## EXERCISE
Please quote exactly the opening lines of the data, from the first line to the one where "structure tokens, strides" appears.

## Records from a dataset
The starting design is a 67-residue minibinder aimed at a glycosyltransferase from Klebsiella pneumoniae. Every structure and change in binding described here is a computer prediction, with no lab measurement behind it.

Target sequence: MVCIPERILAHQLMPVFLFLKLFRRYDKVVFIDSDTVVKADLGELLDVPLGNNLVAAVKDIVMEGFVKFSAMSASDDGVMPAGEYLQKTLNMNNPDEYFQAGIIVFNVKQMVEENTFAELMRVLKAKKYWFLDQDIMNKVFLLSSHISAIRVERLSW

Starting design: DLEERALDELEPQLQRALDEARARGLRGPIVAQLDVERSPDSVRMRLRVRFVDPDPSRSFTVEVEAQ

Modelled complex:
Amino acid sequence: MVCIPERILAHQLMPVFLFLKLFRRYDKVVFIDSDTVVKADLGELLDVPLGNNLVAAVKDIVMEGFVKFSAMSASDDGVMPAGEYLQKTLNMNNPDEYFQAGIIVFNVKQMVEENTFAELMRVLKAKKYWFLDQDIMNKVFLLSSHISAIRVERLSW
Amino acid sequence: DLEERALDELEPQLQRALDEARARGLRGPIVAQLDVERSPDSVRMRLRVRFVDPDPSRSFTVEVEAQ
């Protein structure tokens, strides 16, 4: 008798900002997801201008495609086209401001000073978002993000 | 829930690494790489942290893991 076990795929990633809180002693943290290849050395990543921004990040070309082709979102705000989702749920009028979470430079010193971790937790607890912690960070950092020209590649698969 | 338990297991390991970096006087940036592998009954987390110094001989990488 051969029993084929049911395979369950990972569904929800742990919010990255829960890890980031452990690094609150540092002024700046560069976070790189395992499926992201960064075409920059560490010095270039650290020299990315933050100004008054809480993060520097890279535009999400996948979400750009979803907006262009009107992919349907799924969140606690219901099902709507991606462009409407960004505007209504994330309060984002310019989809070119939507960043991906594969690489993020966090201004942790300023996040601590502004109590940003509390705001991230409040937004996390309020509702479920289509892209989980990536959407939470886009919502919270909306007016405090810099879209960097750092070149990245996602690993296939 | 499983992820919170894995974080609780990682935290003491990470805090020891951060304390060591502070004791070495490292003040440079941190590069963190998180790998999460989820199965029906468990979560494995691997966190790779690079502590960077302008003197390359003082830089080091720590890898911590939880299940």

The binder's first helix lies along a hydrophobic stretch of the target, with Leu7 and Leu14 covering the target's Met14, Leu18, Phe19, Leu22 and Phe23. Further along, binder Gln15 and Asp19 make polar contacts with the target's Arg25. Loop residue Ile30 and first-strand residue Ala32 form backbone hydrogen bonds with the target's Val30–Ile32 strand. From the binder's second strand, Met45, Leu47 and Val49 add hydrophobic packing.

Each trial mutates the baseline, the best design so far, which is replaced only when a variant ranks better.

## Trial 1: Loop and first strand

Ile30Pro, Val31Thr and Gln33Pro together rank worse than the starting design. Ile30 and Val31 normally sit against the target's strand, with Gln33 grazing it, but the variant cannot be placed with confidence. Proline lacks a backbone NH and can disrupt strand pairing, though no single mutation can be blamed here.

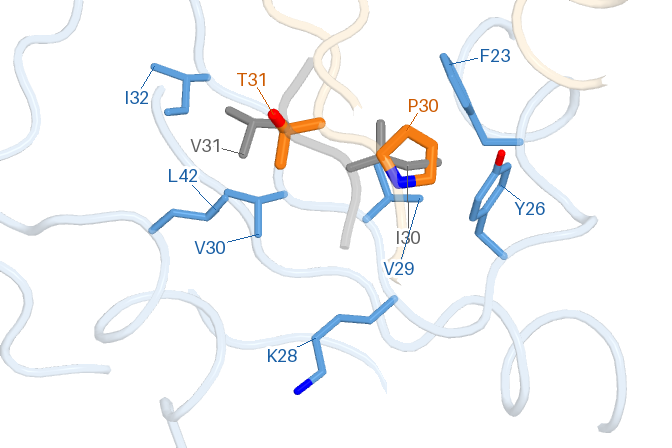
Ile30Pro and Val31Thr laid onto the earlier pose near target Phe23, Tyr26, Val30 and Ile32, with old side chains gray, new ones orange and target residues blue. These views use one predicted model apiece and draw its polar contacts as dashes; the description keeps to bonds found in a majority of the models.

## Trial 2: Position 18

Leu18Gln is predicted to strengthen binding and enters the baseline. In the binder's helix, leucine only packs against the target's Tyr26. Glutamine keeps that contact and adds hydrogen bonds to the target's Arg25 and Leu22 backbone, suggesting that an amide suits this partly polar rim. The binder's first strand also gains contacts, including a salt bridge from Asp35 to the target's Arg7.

## FINAL ANSWER
The starting design is a 67-residue minibinder aimed at a glycosyltransferase from Klebsiella pneumoniae. Every structure and change in binding described here is a computer prediction, with no lab measurement behind it.

Target sequence: MVCIPERILAHQLMPVFLFLKLFRRYDKVVFIDSDTVVKADLGELLDVPLGNNLVAAVKDIVMEGFVKFSAMSASDDGVMPAGEYLQKTLNMNNPDEYFQAGIIVFNVKQMVEENTFAELMRVLKAKKYWFLDQDIMNKVFLLSSHISAIRVERLSW

Starting design: DLEERALDELEPQLQRALDEARARGLRGPIVAQLDVERSPDSVRMRLRVRFVDPDPSRSFTVEVEAQ

Modelled complex:
Amino acid sequence: MVCIPERILAHQLMPVFLFLKLFRRYDKVVFIDSDTVVKADLGELLDVPLGNNLVAAVKDIVMEGFVKFSAMSASDDGVMPAGEYLQKTLNMNNPDEYFQAGIIVFNVKQMVEENTFAELMRVLKAKKYWFLDQDIMNKVFLLSSHISAIRVERLSW
Amino acid sequence: DLEERALDELEPQLQRALDEARARGLRGPIVAQLDVERSPDSVRMRLRVRFVDPDPSRSFTVEVEAQ
């Protein structure tokens, strides 16, 4: 008798900002997801201008495609086209401001000073978002993000 | 829930690494790489942290893991 076990795929990633809180002693943290290849050395990543921004990040070309082709979102705000989702749920009028979470430079010193971790937790607890912690960070950092020209590649698969 | 338990297991390991970096006087940036592998009954987390110094001989990488 051969029993084929049911395979369950990972569904929800742990919010990255829960890890980031452990690094609150540092002024700046560069976070790189395992499926992201960064075409920059560490010095270039650290020299990315933050100004008054809480993060520097890279535009999400996948979400750009979803907006262009009107992919349907799924969140606690219901099902709507991606462009409407960004505007209504994330309060984002310019989809070119939507960043991906594969690489993020966090201004942790300023996040601590502004109590940003509390705001991230409040937004996390309020509702479920289509892209989980990536959407939470886009919502919270909306007016405090810099879209960097750092070149990245996602690993296939 | 499983992820919170894995974080609780990682935290003491990470805090020891951060304390060591502070004791070495490292003040440079941190590069963190998180790998999460989820199965029906468990979560494995691997966190790779690079502590960077302008003197390359003082830089080091720590890898911590939880299940």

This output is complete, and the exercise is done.